Exercise requirements — When the line containing "2. F10V exchanged" is found in the data below, copy it and each line after it through the line containing "F10V with target L64, L79, A80, L81 and L104.", exactly and with no others.
(Provided entries Opens)
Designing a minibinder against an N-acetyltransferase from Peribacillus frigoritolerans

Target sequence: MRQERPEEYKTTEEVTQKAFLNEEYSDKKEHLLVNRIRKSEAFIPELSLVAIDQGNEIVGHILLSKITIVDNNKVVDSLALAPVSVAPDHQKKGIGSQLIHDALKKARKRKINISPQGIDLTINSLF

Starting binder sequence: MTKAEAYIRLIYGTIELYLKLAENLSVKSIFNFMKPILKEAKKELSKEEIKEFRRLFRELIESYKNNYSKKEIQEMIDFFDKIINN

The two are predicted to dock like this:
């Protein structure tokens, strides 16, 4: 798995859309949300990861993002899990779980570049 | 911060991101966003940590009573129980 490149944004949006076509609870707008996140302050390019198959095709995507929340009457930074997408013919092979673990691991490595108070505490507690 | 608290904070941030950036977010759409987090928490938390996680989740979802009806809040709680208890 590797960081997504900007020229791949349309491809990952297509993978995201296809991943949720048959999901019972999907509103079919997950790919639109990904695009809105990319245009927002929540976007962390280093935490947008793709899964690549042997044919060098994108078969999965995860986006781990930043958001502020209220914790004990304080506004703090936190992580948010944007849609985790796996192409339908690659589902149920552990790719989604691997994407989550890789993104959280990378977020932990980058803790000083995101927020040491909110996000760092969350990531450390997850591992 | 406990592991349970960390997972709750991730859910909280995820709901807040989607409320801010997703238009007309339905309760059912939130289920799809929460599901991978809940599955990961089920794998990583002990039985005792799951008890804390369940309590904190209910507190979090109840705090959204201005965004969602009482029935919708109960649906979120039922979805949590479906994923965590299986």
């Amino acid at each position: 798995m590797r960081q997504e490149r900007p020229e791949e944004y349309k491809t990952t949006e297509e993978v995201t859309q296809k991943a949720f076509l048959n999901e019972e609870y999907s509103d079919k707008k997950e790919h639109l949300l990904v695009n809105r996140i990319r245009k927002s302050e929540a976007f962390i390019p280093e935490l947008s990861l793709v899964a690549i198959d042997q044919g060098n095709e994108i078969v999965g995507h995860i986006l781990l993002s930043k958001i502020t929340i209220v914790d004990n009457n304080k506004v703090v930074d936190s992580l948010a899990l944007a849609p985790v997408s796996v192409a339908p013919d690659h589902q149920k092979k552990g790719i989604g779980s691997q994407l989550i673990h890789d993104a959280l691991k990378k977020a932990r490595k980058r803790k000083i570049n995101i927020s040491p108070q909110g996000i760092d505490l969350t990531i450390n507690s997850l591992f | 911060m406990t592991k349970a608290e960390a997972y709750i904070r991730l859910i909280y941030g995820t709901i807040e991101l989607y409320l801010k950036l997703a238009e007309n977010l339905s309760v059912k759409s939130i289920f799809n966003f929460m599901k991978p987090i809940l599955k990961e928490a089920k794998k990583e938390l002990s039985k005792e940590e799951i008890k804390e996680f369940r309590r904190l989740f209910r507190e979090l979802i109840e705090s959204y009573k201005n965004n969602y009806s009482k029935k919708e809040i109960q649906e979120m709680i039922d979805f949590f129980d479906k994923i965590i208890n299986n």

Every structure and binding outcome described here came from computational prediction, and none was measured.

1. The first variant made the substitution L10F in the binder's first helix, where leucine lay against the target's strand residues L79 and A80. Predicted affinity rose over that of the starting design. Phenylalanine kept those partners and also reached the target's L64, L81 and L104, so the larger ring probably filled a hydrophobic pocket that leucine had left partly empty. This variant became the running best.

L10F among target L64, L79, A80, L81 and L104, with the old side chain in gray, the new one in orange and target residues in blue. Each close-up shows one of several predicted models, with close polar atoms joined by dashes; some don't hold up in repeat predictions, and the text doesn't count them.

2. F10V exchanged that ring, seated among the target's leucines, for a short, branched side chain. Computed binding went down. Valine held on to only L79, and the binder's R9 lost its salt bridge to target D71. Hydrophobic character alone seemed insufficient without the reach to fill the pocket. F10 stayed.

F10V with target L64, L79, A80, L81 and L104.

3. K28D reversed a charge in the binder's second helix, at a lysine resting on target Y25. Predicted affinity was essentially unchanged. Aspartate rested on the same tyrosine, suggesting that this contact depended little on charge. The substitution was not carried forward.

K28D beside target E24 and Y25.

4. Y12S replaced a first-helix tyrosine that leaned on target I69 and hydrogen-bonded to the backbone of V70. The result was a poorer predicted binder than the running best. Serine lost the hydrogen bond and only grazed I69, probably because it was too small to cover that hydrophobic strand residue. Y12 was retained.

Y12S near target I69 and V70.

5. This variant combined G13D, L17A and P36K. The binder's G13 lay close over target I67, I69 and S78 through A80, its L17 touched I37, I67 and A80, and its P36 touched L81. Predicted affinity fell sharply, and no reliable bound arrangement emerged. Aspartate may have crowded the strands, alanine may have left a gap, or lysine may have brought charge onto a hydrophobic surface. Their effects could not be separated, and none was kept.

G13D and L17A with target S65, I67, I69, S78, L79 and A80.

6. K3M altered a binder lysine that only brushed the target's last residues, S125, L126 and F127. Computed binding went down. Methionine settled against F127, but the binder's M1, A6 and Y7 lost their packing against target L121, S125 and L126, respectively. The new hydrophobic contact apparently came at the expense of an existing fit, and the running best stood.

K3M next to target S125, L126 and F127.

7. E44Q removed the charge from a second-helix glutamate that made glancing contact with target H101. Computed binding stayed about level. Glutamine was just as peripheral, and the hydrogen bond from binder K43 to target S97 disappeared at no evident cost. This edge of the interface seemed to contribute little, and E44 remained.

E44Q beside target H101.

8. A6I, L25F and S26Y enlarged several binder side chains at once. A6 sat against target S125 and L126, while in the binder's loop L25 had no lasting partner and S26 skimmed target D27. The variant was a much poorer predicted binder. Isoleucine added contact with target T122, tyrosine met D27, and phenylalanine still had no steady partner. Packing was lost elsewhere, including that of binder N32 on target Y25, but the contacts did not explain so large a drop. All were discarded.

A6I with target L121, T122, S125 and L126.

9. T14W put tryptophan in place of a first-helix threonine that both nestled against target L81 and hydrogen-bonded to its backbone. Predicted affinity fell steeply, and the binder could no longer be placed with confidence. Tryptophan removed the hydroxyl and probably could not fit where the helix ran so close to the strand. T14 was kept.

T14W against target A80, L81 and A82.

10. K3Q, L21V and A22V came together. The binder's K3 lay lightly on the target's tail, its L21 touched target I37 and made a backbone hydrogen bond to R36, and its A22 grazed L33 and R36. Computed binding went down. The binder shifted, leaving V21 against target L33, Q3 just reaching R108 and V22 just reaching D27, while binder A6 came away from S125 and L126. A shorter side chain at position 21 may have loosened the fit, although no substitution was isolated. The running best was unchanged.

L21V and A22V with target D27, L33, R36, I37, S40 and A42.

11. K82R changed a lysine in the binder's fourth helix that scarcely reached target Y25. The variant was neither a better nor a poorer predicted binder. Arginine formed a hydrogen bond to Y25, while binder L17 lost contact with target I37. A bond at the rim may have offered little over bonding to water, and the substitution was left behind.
(Provided entries Closes)
Response —
2. F10V exchanged that ring, seated among the target's leucines, for a short, branched side chain. Computed binding went down. Valine held on to only L79, and the binder's R9 lost its salt bridge to target D71. Hydrophobic character alone seemed insufficient without the reach to fill the pocket. F10 stayed.

F10V with target L64, L79, A80, L81 and L104.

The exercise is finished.